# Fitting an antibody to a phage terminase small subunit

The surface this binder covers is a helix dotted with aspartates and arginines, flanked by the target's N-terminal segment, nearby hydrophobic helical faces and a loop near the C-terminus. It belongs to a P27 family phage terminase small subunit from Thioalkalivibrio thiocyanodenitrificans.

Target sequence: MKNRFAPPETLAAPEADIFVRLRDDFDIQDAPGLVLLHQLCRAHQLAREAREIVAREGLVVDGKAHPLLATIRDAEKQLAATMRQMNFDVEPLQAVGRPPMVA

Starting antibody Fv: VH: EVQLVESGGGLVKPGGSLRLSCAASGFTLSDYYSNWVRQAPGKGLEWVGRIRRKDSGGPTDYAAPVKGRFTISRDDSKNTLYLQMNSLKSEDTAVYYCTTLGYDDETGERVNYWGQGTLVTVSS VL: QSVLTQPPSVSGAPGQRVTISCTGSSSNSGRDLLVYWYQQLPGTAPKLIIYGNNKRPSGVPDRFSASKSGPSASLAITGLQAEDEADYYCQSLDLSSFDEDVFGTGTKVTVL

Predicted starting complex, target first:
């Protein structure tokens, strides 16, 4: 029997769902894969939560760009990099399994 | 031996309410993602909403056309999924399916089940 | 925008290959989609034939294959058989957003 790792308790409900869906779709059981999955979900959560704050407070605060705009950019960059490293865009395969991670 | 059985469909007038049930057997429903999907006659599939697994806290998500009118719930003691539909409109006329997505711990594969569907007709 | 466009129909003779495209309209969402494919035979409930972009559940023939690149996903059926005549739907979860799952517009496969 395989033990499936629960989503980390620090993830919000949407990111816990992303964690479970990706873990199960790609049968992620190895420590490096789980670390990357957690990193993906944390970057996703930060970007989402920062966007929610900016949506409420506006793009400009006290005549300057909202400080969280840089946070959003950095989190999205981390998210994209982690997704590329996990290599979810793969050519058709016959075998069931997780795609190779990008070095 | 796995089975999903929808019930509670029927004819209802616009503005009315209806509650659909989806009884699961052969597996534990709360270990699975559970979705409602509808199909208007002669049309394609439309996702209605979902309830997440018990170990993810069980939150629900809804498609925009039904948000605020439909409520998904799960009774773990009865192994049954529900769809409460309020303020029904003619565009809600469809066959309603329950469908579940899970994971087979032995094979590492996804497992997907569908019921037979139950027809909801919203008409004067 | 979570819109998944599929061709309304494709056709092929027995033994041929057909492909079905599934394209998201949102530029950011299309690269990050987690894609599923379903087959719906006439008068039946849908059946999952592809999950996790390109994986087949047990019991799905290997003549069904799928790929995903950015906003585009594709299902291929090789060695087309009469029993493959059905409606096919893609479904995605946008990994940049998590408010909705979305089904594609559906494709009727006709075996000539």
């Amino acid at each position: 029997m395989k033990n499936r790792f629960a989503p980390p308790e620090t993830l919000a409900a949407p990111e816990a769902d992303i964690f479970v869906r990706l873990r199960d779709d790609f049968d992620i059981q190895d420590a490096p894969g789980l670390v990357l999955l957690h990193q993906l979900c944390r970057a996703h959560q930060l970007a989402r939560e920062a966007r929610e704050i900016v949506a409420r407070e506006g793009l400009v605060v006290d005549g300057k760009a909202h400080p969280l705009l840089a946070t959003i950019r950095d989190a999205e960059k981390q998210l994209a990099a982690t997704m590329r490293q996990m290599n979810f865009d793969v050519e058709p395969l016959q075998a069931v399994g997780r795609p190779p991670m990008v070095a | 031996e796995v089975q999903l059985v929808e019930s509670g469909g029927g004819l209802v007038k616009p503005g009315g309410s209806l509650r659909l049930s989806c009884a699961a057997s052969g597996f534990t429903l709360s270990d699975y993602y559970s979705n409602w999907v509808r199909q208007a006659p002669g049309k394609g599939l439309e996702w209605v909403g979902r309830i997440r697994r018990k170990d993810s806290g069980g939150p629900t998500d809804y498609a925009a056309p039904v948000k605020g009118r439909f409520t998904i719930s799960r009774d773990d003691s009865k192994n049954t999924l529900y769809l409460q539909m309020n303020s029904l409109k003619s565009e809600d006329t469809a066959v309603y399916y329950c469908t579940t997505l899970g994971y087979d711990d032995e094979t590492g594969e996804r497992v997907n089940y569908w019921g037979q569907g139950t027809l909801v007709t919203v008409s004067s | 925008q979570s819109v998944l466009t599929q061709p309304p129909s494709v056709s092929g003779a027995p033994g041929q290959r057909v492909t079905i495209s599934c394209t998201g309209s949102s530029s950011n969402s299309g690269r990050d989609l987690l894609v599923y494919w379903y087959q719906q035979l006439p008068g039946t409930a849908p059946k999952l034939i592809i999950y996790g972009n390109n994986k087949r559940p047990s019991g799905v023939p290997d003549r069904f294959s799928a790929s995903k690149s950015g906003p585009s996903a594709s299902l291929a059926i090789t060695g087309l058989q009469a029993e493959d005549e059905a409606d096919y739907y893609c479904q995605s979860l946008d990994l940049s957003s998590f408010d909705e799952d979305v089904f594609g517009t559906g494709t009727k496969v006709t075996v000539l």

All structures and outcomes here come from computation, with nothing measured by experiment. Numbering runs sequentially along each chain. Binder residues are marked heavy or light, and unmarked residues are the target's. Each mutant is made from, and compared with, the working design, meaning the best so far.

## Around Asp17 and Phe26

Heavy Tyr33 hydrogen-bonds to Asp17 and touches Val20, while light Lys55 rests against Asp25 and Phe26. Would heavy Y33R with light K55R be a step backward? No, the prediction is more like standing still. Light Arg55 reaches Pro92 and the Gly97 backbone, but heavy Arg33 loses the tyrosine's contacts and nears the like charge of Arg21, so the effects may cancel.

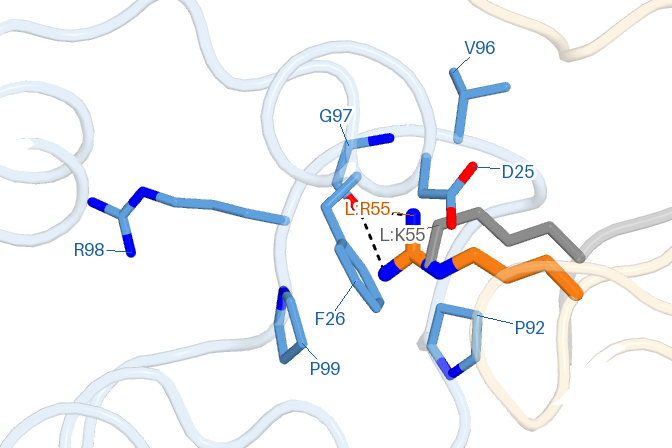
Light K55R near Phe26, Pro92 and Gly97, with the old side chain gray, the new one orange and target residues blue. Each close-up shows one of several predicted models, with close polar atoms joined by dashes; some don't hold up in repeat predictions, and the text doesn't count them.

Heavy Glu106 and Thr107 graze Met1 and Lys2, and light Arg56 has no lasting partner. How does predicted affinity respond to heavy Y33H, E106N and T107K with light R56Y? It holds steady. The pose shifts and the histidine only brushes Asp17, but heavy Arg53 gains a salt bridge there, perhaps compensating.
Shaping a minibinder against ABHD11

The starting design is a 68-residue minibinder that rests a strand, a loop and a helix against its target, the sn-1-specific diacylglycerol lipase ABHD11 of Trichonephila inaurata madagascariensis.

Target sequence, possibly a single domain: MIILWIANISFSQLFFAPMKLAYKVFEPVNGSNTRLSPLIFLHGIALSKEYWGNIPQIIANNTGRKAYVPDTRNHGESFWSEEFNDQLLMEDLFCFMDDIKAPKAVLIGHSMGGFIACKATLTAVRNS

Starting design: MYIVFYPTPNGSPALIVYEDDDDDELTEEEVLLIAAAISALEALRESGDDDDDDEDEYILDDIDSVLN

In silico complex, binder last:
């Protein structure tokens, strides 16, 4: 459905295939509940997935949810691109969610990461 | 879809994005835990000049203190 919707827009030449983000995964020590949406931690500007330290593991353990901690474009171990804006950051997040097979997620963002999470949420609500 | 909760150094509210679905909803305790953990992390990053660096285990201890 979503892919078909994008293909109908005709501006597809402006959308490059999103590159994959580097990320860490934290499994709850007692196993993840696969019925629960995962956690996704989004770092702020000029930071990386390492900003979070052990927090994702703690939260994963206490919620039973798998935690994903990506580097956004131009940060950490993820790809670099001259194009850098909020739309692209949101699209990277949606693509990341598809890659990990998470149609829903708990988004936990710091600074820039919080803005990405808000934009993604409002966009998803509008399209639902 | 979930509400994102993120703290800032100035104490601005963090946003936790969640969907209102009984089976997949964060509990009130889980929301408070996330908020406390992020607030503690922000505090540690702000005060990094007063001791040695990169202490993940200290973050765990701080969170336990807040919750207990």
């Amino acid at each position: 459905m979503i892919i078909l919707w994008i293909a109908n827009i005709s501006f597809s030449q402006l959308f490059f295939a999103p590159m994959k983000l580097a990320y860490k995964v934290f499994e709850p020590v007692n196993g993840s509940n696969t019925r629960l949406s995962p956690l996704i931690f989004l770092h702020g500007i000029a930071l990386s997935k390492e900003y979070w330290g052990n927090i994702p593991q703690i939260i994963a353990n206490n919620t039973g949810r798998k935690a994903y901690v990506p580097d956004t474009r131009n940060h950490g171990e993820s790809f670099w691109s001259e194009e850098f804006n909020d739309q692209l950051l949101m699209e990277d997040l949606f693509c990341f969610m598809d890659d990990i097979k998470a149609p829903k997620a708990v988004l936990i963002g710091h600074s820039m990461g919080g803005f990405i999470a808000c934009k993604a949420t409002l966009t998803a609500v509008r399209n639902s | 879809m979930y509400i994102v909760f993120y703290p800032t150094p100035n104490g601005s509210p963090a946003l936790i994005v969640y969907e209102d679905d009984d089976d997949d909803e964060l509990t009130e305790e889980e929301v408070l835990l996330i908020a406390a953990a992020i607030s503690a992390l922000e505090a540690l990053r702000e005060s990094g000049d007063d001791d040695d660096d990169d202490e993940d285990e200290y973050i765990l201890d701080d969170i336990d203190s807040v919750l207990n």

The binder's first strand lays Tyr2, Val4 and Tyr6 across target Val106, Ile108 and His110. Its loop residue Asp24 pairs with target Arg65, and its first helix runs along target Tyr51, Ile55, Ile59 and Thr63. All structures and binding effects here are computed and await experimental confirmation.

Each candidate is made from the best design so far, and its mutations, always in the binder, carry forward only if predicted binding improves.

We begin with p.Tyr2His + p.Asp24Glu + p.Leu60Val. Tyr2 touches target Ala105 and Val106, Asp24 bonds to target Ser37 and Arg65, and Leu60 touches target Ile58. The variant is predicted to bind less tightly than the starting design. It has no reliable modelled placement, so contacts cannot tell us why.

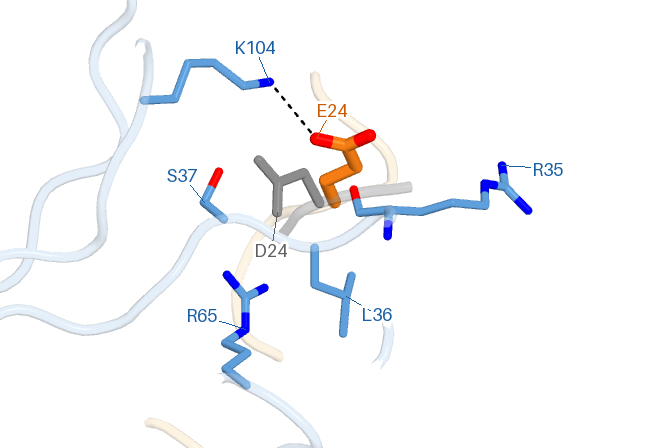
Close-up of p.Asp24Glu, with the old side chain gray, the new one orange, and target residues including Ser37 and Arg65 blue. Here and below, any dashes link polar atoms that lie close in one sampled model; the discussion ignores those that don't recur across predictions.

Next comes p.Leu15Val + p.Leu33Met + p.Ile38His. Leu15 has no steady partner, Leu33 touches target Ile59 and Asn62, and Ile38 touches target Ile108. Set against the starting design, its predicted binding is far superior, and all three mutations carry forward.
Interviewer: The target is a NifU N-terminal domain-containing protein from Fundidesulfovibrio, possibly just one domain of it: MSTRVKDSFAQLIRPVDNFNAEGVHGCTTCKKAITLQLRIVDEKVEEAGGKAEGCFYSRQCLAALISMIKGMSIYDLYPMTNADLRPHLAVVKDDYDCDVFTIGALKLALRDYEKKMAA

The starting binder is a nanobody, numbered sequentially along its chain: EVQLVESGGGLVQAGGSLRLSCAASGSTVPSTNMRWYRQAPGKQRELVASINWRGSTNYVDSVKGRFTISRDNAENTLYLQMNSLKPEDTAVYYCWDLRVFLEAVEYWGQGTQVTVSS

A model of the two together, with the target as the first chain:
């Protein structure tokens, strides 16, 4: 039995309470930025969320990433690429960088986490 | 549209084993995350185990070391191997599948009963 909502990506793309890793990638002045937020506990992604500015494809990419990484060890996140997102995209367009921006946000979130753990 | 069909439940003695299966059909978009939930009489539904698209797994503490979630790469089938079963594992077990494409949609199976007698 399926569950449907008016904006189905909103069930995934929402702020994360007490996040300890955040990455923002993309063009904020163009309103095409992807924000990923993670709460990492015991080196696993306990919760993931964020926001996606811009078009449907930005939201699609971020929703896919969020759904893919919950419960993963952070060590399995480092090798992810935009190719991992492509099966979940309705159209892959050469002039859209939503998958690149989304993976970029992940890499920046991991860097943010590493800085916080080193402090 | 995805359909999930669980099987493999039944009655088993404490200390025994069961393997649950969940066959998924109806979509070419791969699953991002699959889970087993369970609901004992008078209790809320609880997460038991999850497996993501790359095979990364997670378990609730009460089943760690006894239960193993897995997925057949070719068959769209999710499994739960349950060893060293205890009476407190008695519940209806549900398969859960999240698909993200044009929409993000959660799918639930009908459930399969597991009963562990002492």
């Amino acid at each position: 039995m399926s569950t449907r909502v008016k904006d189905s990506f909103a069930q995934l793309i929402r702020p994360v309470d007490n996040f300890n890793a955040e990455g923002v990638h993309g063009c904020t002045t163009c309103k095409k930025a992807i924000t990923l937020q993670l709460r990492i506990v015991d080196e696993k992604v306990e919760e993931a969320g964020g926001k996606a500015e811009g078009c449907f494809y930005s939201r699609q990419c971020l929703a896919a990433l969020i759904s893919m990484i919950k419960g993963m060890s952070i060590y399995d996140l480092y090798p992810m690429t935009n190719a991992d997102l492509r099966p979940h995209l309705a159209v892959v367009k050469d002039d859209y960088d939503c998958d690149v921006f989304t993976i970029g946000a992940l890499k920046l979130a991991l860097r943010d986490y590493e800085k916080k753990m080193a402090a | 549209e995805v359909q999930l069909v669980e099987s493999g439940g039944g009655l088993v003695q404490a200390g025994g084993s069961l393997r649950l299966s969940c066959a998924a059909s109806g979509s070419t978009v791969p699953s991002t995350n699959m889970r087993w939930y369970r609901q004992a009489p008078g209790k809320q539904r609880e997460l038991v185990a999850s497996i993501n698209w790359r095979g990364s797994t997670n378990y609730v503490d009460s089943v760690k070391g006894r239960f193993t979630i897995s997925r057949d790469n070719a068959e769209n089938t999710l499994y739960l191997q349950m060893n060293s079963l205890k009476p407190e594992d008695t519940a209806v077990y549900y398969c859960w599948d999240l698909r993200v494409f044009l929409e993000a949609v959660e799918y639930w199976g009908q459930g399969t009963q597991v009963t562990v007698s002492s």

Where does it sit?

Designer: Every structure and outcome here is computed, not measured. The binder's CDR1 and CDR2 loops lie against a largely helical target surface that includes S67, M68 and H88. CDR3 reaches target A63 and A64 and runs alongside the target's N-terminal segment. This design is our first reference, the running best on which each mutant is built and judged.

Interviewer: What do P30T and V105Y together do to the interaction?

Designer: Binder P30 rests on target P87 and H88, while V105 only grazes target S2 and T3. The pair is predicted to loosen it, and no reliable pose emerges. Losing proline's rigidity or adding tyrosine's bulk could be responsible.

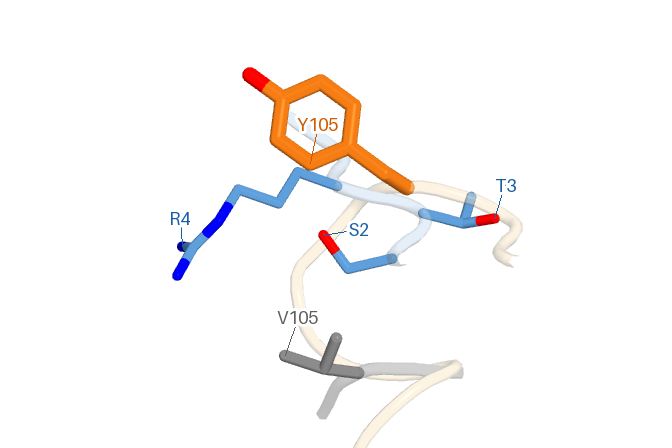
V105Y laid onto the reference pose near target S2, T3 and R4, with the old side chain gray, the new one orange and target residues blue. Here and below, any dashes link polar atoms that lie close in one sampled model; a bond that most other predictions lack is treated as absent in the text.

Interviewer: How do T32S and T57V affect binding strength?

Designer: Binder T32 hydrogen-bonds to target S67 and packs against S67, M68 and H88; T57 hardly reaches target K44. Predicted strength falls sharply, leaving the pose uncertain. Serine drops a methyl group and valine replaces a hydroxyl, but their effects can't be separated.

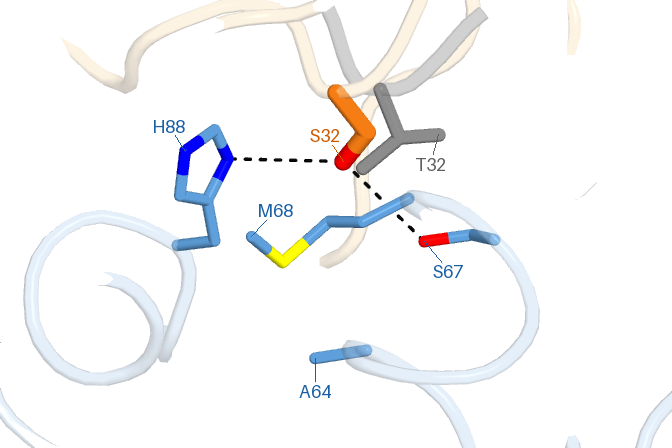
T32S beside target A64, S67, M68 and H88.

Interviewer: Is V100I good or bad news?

::::

Exercise requirements → Whenever the word "possibly" occurs in a line of the listing above, return that line.

Your response →
Target sequence, possibly a single domain: MIILWIANISFSQLFFAPMKLAYKVFEPVNGSNTRLSPLIFLHGIALSKEYWGNIPQIIANNTGRKAYVPDTRNHGESFWSEEFNDQLLMEDLFCFMDDIKAPKAVLIGHSMGGFIACKATLTAVRNS
Interviewer: The target is a NifU N-terminal domain-containing protein from Fundidesulfovibrio, possibly just one domain of it: MSTRVKDSFAQLIRPVDNFNAEGVHGCTTCKKAITLQLRIVDEKVEEAGGKAEGCFYSRQCLAALISMIKGMSIYDLYPMTNADLRPHLAVVKDDYDCDVFTIGALKLALRDYEKKMAA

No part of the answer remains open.